> [The data]:

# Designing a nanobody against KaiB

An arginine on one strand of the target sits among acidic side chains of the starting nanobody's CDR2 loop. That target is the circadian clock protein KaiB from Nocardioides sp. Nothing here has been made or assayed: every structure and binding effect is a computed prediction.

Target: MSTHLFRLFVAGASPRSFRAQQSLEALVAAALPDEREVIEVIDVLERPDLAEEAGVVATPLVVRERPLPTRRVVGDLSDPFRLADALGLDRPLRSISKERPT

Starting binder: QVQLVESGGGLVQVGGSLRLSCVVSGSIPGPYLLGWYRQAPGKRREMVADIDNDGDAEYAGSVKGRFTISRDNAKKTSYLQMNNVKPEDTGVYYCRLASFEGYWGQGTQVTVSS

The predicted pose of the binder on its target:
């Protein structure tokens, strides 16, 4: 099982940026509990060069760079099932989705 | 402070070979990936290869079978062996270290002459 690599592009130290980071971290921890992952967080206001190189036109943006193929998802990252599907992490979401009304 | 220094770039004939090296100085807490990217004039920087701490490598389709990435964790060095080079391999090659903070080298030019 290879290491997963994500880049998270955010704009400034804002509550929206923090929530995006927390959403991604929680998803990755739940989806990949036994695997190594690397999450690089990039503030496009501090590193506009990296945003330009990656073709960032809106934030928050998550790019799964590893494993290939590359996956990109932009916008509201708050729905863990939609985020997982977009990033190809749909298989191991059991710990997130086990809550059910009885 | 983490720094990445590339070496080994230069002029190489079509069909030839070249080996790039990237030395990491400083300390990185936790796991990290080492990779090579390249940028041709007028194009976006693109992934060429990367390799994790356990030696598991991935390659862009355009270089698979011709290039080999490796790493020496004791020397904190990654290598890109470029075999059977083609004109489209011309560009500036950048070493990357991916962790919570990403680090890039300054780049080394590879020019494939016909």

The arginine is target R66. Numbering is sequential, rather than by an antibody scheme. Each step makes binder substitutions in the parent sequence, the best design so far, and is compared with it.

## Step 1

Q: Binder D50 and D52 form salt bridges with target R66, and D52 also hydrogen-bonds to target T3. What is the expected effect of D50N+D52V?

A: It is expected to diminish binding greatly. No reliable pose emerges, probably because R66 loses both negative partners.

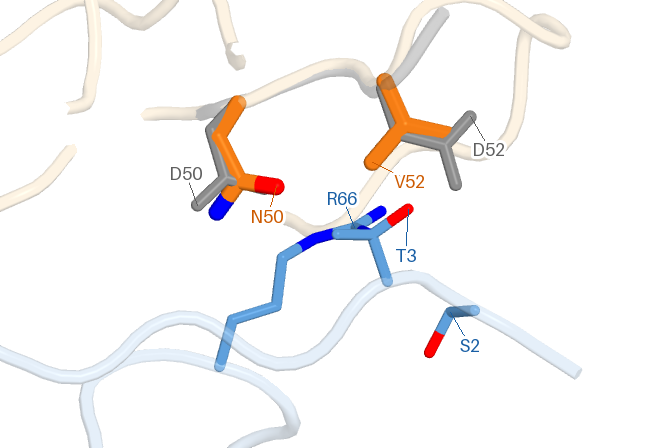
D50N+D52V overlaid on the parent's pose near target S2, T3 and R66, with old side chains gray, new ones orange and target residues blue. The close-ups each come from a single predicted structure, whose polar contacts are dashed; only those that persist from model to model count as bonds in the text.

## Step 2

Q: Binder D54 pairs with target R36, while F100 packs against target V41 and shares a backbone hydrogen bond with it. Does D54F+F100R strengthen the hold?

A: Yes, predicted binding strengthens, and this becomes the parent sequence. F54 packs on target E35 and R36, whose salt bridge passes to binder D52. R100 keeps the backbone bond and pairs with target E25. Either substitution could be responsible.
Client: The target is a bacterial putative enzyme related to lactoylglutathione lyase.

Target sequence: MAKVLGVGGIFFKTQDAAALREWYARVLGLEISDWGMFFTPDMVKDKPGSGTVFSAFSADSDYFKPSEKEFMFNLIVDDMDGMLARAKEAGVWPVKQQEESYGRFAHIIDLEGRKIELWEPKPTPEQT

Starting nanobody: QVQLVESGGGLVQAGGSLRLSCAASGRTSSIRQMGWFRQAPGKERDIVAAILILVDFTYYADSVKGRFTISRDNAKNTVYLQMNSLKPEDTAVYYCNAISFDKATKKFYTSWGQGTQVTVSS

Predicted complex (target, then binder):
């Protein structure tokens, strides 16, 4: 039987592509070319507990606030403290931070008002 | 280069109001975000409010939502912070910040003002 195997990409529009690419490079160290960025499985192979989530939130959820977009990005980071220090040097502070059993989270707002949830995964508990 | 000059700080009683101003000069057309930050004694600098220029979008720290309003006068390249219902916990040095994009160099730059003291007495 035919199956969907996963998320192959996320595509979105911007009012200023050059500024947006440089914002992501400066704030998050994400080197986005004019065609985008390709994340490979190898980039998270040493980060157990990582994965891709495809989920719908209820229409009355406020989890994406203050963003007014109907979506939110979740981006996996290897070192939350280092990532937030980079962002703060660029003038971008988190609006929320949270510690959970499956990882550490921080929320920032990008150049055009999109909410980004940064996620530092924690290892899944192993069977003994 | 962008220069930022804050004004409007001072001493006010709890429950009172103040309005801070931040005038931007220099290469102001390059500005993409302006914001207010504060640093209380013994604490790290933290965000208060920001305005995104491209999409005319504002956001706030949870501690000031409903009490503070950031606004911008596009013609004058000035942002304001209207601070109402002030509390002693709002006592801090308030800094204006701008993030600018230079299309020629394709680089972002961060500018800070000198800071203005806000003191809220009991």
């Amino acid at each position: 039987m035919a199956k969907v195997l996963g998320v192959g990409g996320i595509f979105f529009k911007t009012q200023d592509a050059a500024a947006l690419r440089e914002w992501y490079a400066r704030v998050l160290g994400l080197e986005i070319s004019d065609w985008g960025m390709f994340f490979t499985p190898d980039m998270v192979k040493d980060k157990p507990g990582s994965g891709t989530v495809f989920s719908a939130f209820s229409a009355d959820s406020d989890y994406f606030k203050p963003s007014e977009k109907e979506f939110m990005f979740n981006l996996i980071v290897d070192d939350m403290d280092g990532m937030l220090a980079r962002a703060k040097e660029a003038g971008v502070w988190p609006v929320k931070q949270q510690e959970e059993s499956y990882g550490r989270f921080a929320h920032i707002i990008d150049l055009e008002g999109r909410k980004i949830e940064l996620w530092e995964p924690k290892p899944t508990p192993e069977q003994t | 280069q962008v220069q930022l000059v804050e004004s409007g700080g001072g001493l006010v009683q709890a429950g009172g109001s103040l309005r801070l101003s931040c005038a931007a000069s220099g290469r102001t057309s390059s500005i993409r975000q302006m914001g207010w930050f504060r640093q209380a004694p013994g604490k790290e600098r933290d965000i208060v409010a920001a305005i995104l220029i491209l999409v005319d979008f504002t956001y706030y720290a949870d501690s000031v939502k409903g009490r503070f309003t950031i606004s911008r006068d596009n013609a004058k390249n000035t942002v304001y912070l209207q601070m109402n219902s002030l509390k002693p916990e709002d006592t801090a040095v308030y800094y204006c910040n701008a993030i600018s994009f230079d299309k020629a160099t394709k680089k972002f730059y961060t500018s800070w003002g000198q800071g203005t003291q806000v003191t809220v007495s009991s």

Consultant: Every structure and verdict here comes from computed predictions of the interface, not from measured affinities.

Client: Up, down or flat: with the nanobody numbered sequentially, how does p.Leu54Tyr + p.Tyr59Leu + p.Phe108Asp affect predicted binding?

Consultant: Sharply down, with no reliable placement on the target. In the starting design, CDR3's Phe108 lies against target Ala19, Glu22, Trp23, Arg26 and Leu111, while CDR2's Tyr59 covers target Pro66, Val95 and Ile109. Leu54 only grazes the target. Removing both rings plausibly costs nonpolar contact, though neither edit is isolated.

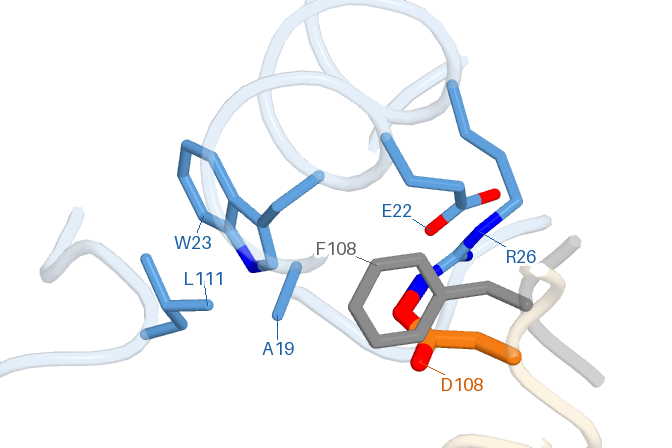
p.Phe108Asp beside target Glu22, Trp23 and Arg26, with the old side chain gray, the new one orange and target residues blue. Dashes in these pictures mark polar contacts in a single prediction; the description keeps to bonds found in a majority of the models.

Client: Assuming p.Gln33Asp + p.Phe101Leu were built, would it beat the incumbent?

> [Your objective]: If a line of the entries holds the word "salt", copy it out.

> [Exercise output]:
Q: Binder D50 and D52 form salt bridges with target R66, and D52 also hydrogen-bonds to target T3. What is the expected effect of D50N+D52V?
A: Yes, predicted binding strengthens, and this becomes the parent sequence. F54 packs on target E35 and R36, whose salt bridge passes to binder D52. R100 keeps the backbone bond and pairs with target E25. Either substitution could be responsible.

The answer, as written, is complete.